厉家馆的私房菜不对外,只接待固定圈子。脆皮乳鸽用三十年陈皮熏过,佛跳墙的汤底熬了三天,连清炒时蔬用的都是农场直供的有机菜,每一口都是人民幣的味道。
男人们开始聊正事。
“最近发改委那个新批文看了吗?”林思明挑起话题,“关於电车补贴收紧的。”
“看了。”方敬修舀了一勺燕窝,没急著吃,“明年开始,续航低於400公里的全部取消补贴。你们家那个新品牌,得抓紧升级电池包。”
“已经在做了。”林思明嘆气,“就是成本压不下来。

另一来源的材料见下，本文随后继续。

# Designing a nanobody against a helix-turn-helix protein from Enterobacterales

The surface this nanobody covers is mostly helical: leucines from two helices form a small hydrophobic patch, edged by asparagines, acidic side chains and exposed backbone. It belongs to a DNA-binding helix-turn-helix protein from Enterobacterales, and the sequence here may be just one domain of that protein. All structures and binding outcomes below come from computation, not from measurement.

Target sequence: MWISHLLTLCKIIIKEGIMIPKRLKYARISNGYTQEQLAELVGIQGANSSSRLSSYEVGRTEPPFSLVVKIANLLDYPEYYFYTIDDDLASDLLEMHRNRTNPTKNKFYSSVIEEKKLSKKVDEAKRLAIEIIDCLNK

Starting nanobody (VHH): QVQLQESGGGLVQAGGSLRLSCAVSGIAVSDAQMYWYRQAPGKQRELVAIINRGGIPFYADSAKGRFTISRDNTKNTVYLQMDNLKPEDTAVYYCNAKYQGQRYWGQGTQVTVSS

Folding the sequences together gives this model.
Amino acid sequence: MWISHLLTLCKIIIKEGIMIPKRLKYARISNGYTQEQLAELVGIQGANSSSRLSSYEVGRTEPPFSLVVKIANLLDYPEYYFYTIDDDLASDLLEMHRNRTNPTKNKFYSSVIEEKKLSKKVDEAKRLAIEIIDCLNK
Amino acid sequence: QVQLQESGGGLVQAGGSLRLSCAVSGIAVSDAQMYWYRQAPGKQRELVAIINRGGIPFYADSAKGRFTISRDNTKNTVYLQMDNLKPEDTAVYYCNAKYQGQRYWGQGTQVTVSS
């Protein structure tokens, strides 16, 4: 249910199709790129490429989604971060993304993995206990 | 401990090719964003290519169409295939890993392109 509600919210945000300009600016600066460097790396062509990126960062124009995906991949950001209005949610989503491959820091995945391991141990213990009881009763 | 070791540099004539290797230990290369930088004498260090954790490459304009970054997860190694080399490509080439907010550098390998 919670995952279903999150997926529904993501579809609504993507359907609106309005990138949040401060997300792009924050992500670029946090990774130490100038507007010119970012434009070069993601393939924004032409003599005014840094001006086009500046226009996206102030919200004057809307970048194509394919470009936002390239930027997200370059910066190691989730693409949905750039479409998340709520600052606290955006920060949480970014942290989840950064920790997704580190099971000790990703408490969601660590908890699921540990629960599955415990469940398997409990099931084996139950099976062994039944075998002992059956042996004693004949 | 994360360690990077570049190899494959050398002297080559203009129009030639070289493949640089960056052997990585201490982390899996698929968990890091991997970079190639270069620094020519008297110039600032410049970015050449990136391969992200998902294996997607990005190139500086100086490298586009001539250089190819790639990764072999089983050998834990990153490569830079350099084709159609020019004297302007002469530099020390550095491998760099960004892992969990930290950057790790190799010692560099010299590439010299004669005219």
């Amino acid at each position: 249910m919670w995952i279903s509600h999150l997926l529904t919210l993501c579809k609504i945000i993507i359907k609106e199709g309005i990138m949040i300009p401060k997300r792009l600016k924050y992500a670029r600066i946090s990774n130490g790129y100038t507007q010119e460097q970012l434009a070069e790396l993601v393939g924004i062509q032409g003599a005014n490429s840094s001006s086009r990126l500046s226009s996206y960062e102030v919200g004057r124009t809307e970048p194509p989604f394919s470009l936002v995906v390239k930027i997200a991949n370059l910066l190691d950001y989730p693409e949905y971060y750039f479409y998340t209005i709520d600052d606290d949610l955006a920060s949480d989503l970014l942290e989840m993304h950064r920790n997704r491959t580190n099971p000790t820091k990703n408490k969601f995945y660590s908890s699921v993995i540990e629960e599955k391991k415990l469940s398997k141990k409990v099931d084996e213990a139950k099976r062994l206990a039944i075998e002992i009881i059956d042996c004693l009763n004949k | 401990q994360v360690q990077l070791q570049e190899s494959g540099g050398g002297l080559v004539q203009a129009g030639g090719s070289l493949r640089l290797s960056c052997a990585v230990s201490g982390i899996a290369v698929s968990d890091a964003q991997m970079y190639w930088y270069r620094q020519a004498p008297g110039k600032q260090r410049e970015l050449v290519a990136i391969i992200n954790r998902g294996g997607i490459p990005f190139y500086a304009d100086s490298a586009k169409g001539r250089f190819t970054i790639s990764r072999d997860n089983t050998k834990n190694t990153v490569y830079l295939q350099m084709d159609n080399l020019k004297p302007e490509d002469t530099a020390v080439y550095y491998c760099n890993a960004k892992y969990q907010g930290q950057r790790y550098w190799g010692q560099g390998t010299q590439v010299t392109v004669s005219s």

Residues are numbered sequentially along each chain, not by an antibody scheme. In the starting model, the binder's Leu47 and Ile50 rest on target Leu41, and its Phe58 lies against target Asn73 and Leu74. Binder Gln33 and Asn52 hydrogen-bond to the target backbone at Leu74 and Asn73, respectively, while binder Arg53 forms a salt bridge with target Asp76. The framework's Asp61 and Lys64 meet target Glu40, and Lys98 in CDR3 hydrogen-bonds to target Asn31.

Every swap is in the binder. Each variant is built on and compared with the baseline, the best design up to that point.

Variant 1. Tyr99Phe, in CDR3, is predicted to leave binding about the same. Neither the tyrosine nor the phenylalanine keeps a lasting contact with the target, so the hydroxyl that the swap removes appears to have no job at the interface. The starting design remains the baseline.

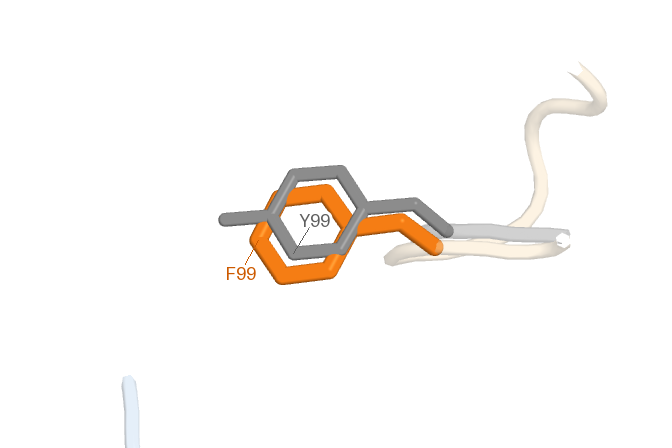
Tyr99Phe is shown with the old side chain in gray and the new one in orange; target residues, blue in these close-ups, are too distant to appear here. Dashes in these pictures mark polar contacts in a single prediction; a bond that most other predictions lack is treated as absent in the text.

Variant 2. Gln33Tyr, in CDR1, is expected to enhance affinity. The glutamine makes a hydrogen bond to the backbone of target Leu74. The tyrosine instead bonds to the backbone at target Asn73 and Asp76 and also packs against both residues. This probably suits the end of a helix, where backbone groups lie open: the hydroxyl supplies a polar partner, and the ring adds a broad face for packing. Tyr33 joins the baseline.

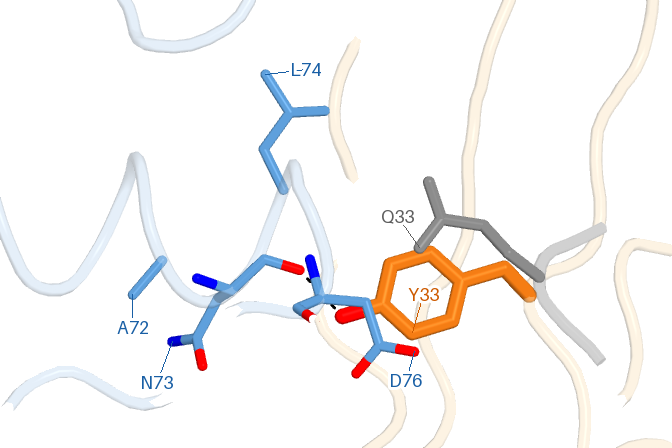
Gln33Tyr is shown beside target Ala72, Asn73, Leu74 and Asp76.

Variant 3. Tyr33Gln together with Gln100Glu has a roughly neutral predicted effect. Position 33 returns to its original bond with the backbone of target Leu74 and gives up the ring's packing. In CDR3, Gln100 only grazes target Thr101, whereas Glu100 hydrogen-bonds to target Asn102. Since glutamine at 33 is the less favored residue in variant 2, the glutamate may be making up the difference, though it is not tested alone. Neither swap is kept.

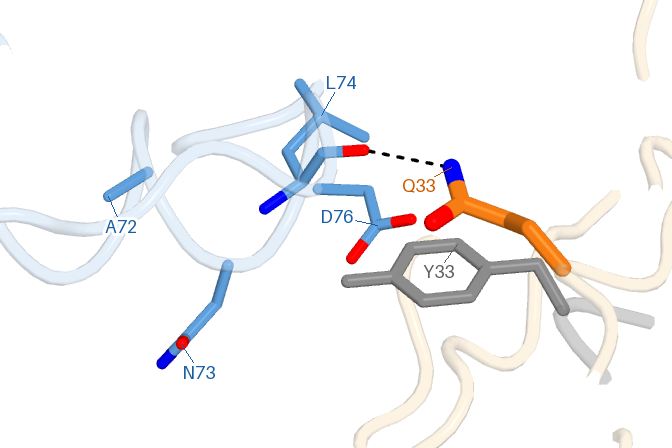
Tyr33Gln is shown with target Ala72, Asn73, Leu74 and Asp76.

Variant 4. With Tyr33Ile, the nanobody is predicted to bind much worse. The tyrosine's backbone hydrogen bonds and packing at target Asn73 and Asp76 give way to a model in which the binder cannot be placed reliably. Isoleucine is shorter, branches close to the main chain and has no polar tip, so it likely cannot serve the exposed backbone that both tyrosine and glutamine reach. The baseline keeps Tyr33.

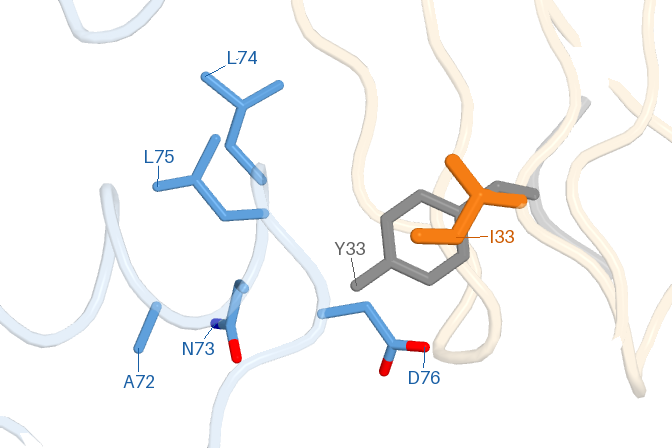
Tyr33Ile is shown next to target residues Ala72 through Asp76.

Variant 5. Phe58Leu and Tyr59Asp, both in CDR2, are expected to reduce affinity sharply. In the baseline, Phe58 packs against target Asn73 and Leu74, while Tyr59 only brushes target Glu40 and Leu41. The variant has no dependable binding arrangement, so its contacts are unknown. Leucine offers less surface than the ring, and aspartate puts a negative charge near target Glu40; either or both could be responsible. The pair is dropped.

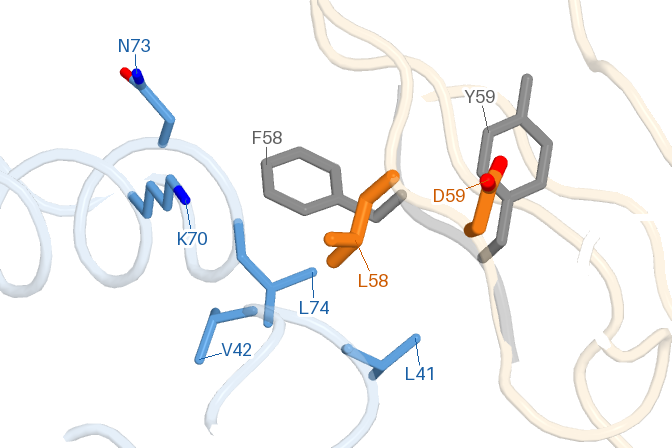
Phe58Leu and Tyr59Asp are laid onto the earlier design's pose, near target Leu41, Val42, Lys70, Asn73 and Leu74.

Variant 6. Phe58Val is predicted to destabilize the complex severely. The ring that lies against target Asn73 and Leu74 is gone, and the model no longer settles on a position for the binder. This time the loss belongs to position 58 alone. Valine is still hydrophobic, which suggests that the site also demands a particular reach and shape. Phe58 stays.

智建时代那边价格咬得死!”
“智建时代算个屁。”沈容川打断他,手里把玩著打火机,“你真想做,我介绍你认识个人,京国院出来的团队,固態电池能量密度能做到500wh/kg,价格比智建低三成。”
赵明愷挑眉:“有这好事?背景乾净的吗?”
“乾净。”沈容川笑,“不乾净我能介绍给你?那不摆明坑兄弟吗?”
饭局进行到一半,帝王蟹上桌了。
硕大的蟹壳盛在冰盘里,橙红色的蟹腿在灯光下泛著诱人的光泽。服务员正要上前处理,沈容川摆了摆手:“我们自己来。”
赵明愷笑著揶揄:“沈老板今天要亲自伺候我们?”
“伺候你们?”沈容川嗤笑一声,“想得美。”
他话音刚落,身边的女孩已经拿起蟹钳夹,动作熟练地开始拆蟹。
男人坐在主桌,女人坐在他们身边。
赵明愷带来的芭蕾舞演员正用小银勺挖蟹黄,餵到他嘴边;
林思明的混血女伴在帮他剔鱼刺,动作熟练得像做过无数次;
郑志恆身边的女孩最安静,只是低头剥著松子,剥好一小碟就推到他面前。
满桌的女人,都是点缀。
年轻,漂亮,会伺候人,懂分寸。
这是这个圈子的规矩,男人谈事,女人伺候。
男人喝一杯,女人就得满上;
男人聊什么,女人就听什么,不能插嘴,不能多话。
陈诺坐在方敬修身边,手心微微出汗。
她面前的餐具还乾净著,没动过。
不是不饿,是不敢,她怕自己动作不得体,怕给方敬修丟人。
方敬修侧过头,声音压得很低:“想吃蟹?”
陈诺犹豫了一下,凑到他耳边,手虚掩著嘴,用只有两人能听见的声音说:“想,但我不会剥……看她们都那么熟练,我怕弄不好。”
她说的是实话。
桌上其他女孩,拆蟹的动作一个比一个熟练,一看就是常来这种场合。
她之前吃蟹什么的都是爸爸剥好给她。
方敬修看了她一眼,没说话,只是抬手示意服务员:“蟹八件。”
服务员送来一套精致的银质工具。桌上其他人都停下了动作,目光若有若无地扫过来。
赵明愷笑:“修哥今天要亲自上手?”
林思明也挑眉:“难得啊。”
沈容川没说话,只是端起酒杯抿了一口,眼神在方敬修和陈诺之间转了转。
方敬修没理会那些调侃。
他拿起蟹钳夹,动作熟练地开始拆蟹。先是剪断关节,再用小锤轻敲,最后用细鉤挑肉。
整个过程行云流水,不比桌上任何女孩差。
不到五分钟,一小碟完整的蟹腿肉摆在陈诺面前。
“吃吧。”方敬修放下工具,拿起湿毛巾擦手。
这个认知让她脸一红,小声说:“谢谢修哥。”
方敬修“嗯”了一声,重新靠回椅背,仿佛刚才只是做了件再平常不过的事。
但桌上所有人都知道,这不平常。